Aim of the exercise — Your task is to filter the data below down to the lines holding "have".

Task material —

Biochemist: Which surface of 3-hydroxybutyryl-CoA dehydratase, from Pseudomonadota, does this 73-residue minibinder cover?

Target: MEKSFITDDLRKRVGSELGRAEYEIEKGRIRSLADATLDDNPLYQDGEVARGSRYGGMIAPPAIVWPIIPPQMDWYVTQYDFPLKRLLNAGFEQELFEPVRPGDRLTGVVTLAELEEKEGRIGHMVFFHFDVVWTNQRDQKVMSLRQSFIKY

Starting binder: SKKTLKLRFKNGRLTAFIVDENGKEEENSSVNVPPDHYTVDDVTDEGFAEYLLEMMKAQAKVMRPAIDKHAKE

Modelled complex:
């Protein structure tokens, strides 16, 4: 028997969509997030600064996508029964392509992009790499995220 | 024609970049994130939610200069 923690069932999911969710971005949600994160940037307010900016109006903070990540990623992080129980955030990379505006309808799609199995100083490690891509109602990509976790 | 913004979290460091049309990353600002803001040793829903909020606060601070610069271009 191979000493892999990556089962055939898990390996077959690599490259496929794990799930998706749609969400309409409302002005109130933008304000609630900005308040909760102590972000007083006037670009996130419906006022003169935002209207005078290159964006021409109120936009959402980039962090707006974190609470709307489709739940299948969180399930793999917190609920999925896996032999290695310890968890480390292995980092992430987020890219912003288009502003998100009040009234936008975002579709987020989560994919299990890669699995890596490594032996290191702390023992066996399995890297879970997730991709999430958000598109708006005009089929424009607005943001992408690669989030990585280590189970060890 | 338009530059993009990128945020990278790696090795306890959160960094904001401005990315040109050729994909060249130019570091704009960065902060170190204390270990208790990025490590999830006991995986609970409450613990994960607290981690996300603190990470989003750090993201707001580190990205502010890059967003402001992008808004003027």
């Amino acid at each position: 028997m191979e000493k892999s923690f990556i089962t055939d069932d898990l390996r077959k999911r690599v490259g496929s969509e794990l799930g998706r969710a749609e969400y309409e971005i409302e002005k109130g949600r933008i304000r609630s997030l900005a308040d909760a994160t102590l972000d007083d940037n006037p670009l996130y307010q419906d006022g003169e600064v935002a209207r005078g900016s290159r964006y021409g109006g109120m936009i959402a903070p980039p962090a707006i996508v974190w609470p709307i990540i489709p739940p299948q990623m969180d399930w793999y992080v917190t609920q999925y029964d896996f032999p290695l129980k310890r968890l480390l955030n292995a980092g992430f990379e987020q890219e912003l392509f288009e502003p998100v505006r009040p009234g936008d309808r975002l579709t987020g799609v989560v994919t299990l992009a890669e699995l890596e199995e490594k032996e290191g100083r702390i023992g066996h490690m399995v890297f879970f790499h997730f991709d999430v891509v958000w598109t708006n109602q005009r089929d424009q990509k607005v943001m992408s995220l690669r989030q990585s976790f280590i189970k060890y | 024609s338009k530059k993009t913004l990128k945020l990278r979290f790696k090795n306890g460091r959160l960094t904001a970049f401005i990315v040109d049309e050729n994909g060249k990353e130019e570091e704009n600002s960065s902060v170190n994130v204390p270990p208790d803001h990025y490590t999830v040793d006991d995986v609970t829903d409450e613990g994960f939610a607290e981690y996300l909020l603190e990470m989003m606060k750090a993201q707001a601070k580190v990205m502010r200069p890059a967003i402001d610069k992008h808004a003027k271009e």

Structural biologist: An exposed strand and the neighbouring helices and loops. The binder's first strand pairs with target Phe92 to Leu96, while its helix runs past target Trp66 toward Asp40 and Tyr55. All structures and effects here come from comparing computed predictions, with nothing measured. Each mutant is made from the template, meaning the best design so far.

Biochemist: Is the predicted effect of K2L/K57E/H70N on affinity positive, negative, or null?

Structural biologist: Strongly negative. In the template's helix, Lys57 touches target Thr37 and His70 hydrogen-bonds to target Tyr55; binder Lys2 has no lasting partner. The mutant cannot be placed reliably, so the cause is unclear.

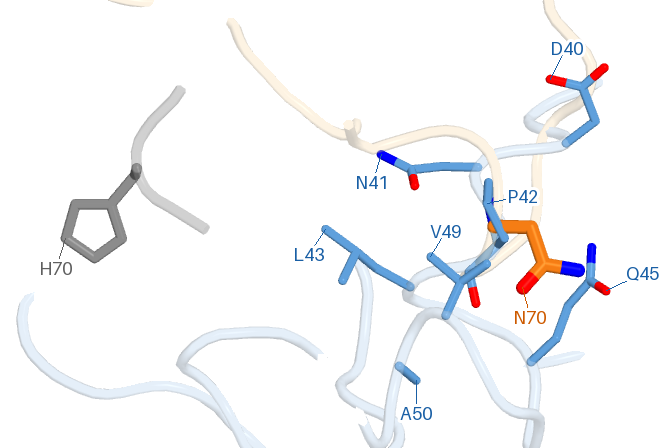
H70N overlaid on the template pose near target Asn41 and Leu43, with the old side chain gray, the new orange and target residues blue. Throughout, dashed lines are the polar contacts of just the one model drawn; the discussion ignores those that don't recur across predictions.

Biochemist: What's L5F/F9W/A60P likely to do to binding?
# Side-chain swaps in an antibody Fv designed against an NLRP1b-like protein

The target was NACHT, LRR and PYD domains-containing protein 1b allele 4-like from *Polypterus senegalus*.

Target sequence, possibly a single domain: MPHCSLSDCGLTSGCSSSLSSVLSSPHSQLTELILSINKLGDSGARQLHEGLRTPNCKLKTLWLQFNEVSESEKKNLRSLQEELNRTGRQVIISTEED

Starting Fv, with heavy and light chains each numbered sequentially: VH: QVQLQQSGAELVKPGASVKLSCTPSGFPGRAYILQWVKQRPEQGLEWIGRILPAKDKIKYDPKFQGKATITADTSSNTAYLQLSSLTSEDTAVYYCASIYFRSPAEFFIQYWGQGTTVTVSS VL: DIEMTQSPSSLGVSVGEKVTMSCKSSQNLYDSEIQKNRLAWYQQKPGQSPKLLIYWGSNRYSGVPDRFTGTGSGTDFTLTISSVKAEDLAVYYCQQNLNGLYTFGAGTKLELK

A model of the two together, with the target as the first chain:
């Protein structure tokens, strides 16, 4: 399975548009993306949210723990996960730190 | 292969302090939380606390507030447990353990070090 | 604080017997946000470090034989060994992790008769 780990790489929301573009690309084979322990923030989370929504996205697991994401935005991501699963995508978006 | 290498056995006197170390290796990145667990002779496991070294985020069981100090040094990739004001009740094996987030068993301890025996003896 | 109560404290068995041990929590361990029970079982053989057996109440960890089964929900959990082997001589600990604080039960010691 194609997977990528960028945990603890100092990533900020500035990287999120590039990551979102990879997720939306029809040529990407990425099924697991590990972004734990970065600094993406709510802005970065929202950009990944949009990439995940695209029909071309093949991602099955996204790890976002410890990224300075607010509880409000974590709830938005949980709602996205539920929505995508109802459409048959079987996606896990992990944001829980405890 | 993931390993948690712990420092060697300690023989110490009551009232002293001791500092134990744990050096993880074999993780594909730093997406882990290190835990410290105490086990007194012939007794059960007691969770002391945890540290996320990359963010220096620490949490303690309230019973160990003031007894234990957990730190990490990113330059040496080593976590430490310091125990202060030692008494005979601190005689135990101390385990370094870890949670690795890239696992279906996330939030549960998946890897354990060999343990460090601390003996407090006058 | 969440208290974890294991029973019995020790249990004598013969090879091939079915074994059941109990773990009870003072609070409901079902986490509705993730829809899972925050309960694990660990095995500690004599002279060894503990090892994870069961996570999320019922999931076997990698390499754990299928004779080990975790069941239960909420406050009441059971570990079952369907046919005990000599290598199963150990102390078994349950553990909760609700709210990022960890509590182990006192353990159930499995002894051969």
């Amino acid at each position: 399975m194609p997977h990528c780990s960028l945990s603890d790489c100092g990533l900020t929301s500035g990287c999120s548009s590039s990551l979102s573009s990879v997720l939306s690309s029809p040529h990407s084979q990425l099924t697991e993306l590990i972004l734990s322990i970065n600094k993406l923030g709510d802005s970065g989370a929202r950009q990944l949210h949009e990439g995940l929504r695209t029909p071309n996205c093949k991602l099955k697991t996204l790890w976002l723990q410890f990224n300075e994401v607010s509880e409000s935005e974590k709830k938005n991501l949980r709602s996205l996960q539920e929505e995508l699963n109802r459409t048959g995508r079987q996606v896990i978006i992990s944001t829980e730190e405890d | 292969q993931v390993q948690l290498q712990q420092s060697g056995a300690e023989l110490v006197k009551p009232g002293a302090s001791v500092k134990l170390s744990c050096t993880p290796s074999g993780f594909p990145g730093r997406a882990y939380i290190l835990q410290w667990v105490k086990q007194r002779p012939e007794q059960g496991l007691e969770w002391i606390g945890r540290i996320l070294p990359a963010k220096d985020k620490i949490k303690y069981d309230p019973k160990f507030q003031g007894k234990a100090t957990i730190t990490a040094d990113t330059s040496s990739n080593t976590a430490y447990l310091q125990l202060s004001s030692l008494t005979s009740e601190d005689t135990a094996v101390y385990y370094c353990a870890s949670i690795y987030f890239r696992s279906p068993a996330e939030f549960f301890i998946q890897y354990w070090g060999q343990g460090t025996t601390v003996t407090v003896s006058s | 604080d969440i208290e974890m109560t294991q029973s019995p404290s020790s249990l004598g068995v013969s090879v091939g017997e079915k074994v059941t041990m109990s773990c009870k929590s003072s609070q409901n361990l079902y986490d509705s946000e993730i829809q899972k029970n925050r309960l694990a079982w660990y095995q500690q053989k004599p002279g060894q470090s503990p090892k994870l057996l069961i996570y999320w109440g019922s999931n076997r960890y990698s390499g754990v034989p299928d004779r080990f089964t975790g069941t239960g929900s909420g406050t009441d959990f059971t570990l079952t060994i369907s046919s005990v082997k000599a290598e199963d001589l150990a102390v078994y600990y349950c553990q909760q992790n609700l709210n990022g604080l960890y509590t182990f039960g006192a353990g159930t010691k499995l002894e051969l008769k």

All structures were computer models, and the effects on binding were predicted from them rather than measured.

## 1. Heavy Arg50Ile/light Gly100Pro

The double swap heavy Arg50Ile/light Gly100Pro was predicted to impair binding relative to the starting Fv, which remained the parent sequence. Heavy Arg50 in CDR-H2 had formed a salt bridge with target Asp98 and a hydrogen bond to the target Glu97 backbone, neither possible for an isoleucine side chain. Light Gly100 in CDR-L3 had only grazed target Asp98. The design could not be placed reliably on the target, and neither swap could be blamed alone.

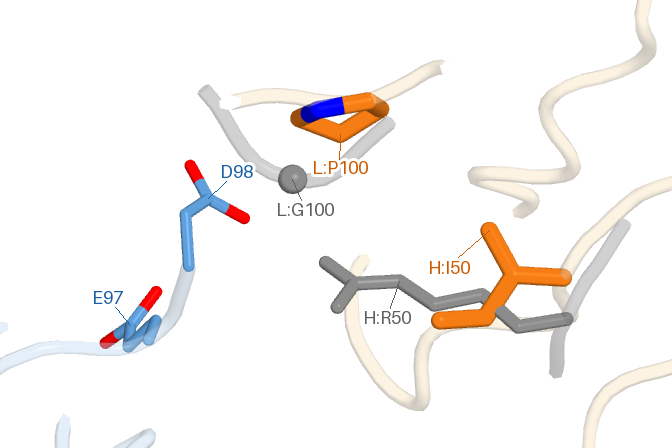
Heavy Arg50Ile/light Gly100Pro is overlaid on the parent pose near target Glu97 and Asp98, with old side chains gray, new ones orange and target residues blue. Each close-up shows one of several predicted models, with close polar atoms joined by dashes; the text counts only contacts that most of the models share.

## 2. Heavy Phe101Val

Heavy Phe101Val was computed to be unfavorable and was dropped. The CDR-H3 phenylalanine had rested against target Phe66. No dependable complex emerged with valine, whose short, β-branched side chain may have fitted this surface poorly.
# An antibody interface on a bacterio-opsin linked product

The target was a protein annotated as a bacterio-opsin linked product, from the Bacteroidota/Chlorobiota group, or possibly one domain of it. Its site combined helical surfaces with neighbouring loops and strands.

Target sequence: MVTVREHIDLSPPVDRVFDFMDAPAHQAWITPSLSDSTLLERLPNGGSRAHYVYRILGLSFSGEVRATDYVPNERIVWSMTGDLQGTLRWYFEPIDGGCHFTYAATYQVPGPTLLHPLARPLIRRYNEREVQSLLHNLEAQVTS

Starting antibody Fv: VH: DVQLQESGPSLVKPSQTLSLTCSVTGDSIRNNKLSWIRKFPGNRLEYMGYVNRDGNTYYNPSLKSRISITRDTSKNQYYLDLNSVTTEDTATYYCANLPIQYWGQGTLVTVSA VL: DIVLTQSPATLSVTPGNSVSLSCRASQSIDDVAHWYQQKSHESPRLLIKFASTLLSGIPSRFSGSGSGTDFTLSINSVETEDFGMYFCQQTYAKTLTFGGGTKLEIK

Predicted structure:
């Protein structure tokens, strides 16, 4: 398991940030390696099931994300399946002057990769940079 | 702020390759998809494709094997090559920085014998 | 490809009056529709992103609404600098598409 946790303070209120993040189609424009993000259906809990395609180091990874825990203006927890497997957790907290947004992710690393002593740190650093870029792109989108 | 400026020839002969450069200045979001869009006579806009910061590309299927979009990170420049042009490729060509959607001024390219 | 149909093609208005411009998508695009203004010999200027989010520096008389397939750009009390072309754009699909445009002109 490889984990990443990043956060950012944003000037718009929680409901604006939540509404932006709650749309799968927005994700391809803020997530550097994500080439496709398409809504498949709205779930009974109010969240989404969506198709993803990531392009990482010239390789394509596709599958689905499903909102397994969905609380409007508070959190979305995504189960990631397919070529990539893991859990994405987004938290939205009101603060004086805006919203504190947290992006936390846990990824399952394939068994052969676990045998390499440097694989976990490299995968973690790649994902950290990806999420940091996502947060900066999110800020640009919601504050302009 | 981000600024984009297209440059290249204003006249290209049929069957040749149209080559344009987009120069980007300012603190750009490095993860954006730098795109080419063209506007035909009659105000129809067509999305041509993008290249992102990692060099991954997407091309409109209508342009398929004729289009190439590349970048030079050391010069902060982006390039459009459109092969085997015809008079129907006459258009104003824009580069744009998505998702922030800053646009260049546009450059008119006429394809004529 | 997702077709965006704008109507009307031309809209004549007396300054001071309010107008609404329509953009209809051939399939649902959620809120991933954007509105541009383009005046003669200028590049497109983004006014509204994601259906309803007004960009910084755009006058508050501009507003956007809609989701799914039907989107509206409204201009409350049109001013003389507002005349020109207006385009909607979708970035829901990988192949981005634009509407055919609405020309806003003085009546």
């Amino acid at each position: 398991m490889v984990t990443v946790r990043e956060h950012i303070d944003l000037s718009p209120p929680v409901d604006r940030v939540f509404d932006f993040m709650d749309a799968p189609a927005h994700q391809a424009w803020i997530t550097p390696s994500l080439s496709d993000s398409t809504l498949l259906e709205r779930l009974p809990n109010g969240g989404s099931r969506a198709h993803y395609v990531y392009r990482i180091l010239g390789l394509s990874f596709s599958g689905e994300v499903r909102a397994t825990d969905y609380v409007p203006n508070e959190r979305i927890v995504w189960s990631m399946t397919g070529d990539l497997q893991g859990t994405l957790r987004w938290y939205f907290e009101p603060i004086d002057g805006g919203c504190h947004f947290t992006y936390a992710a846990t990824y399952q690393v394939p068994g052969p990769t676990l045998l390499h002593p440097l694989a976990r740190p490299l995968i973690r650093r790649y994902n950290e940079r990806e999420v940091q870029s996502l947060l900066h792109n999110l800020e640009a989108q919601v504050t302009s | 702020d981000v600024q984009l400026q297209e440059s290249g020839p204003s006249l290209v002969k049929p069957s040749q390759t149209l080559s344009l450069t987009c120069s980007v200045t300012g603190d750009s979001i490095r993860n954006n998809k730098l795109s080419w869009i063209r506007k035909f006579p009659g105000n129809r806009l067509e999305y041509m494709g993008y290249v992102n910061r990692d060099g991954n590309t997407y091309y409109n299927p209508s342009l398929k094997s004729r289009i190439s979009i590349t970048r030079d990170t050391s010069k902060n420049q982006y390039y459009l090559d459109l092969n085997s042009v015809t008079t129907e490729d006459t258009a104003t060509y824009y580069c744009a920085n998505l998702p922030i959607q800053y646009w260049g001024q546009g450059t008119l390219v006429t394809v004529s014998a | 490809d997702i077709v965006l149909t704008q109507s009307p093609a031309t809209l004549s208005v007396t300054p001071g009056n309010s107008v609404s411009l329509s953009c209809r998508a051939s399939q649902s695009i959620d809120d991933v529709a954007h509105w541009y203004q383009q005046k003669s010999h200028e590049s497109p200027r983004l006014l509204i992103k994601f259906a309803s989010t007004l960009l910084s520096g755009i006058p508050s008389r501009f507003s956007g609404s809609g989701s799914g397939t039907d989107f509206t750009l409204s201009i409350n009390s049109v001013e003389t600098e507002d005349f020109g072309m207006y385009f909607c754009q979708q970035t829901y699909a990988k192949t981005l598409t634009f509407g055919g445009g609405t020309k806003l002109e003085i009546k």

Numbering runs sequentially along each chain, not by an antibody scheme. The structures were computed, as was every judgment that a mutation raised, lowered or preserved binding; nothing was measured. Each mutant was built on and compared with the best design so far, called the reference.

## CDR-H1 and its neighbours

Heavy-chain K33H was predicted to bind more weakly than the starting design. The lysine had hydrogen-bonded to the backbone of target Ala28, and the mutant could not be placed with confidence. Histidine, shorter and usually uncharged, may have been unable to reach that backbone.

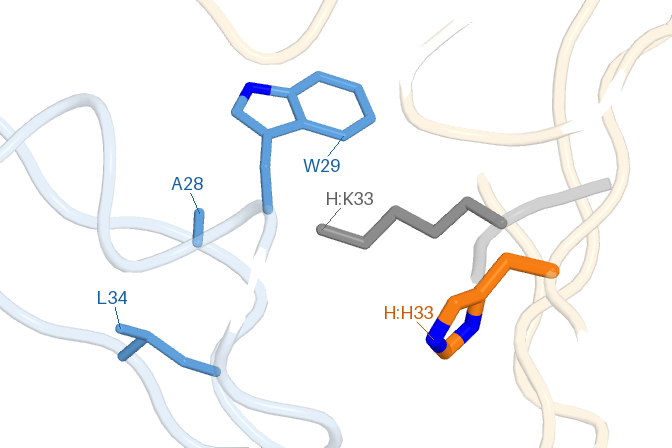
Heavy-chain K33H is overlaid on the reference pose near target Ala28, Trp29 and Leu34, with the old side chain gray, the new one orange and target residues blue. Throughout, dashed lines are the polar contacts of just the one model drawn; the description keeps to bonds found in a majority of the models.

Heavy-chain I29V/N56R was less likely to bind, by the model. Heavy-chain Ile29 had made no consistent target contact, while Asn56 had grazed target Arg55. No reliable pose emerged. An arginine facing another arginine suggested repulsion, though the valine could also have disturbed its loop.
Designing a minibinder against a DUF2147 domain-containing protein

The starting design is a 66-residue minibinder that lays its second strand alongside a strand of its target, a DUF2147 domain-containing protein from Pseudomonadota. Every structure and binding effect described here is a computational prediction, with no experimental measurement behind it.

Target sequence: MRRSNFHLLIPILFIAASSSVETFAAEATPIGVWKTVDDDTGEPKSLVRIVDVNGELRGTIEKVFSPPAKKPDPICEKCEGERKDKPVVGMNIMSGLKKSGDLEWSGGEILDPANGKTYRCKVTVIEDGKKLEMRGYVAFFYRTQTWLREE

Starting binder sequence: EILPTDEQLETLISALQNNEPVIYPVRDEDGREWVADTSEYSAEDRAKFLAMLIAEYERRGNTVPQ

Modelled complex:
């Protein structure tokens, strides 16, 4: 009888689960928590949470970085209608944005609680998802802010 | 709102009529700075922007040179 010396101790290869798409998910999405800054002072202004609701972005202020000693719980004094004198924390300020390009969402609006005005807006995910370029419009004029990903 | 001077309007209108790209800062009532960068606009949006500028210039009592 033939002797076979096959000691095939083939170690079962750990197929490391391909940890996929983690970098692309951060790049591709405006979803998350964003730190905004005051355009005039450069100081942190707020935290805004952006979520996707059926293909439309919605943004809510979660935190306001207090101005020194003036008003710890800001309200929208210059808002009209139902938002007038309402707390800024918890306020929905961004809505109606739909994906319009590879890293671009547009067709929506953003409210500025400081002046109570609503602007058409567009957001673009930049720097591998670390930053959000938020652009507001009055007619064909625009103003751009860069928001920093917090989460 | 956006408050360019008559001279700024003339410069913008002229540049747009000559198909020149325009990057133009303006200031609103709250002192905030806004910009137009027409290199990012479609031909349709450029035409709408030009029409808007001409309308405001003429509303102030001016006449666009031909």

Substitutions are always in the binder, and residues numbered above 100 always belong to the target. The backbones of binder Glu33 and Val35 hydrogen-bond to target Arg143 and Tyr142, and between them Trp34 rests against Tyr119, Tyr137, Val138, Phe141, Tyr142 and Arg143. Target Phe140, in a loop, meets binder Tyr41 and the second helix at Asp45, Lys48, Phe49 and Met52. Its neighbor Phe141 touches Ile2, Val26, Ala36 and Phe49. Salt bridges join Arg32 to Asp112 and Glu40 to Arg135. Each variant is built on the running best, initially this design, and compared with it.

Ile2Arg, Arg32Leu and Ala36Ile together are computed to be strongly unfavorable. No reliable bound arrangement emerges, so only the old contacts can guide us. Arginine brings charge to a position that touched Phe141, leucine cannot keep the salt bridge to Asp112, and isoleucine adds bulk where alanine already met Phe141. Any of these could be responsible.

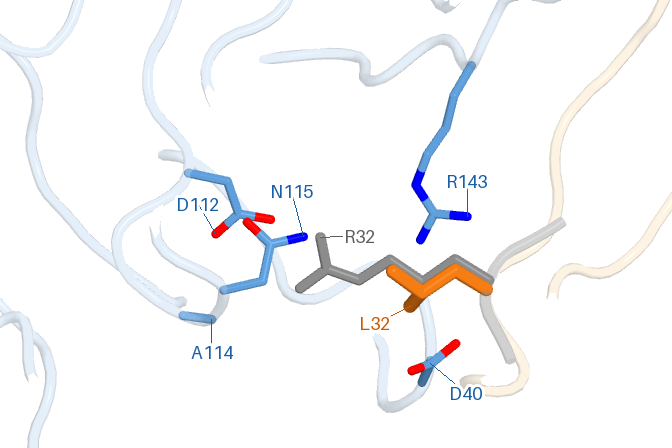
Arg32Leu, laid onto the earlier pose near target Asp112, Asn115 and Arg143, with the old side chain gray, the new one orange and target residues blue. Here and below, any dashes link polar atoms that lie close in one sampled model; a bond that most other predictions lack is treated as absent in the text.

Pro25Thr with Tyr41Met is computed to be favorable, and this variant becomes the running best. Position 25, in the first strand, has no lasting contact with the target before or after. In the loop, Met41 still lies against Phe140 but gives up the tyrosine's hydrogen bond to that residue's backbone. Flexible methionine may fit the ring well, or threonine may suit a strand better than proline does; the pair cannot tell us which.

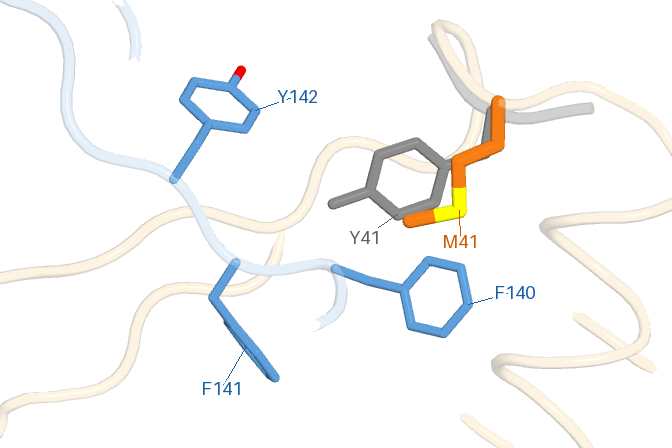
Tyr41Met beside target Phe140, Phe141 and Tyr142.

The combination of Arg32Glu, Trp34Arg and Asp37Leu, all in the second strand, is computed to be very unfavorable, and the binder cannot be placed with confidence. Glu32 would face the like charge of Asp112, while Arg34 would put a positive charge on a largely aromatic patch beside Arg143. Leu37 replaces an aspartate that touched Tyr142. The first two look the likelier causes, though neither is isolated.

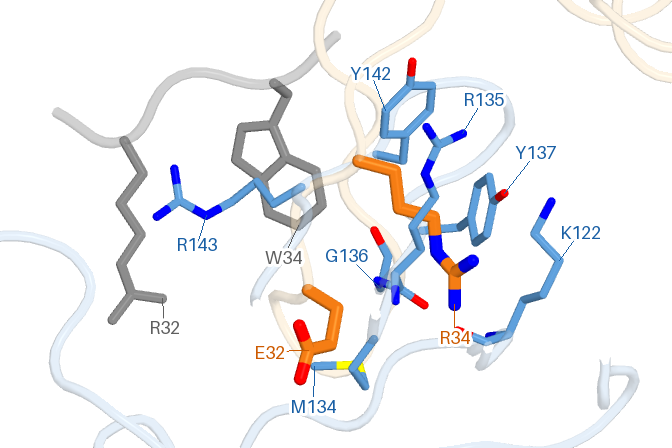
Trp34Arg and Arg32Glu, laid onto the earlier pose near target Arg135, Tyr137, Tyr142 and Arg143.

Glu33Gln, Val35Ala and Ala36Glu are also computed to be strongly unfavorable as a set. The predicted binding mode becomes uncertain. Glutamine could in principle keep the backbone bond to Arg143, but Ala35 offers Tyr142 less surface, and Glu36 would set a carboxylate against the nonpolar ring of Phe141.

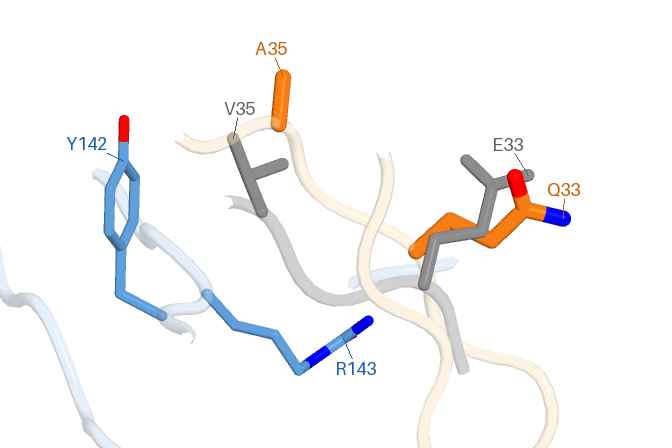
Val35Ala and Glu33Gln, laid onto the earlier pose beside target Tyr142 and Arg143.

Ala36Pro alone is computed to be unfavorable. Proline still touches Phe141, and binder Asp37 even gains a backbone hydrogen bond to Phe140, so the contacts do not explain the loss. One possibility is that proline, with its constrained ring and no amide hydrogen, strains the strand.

The completed task —
Heavy Phe101Val was computed to be unfavorable and was dropped. The CDR-H3 phenylalanine had rested against target Phe66. No dependable complex emerged with valine, whose short, β-branched side chain may have fitted this surface poorly.
Heavy-chain K33H was predicted to bind more weakly than the starting design. The lysine had hydrogen-bonded to the backbone of target Ala28, and the mutant could not be placed with confidence. Histidine, shorter and usually uncharged, may have been unable to reach that backbone.
Heavy-chain I29V/N56R was less likely to bind, by the model. Heavy-chain Ile29 had made no consistent target contact, while Asn56 had grazed target Arg55. No reliable pose emerged. An arginine facing another arginine suggested repulsion, though the valine could also have disturbed its loop.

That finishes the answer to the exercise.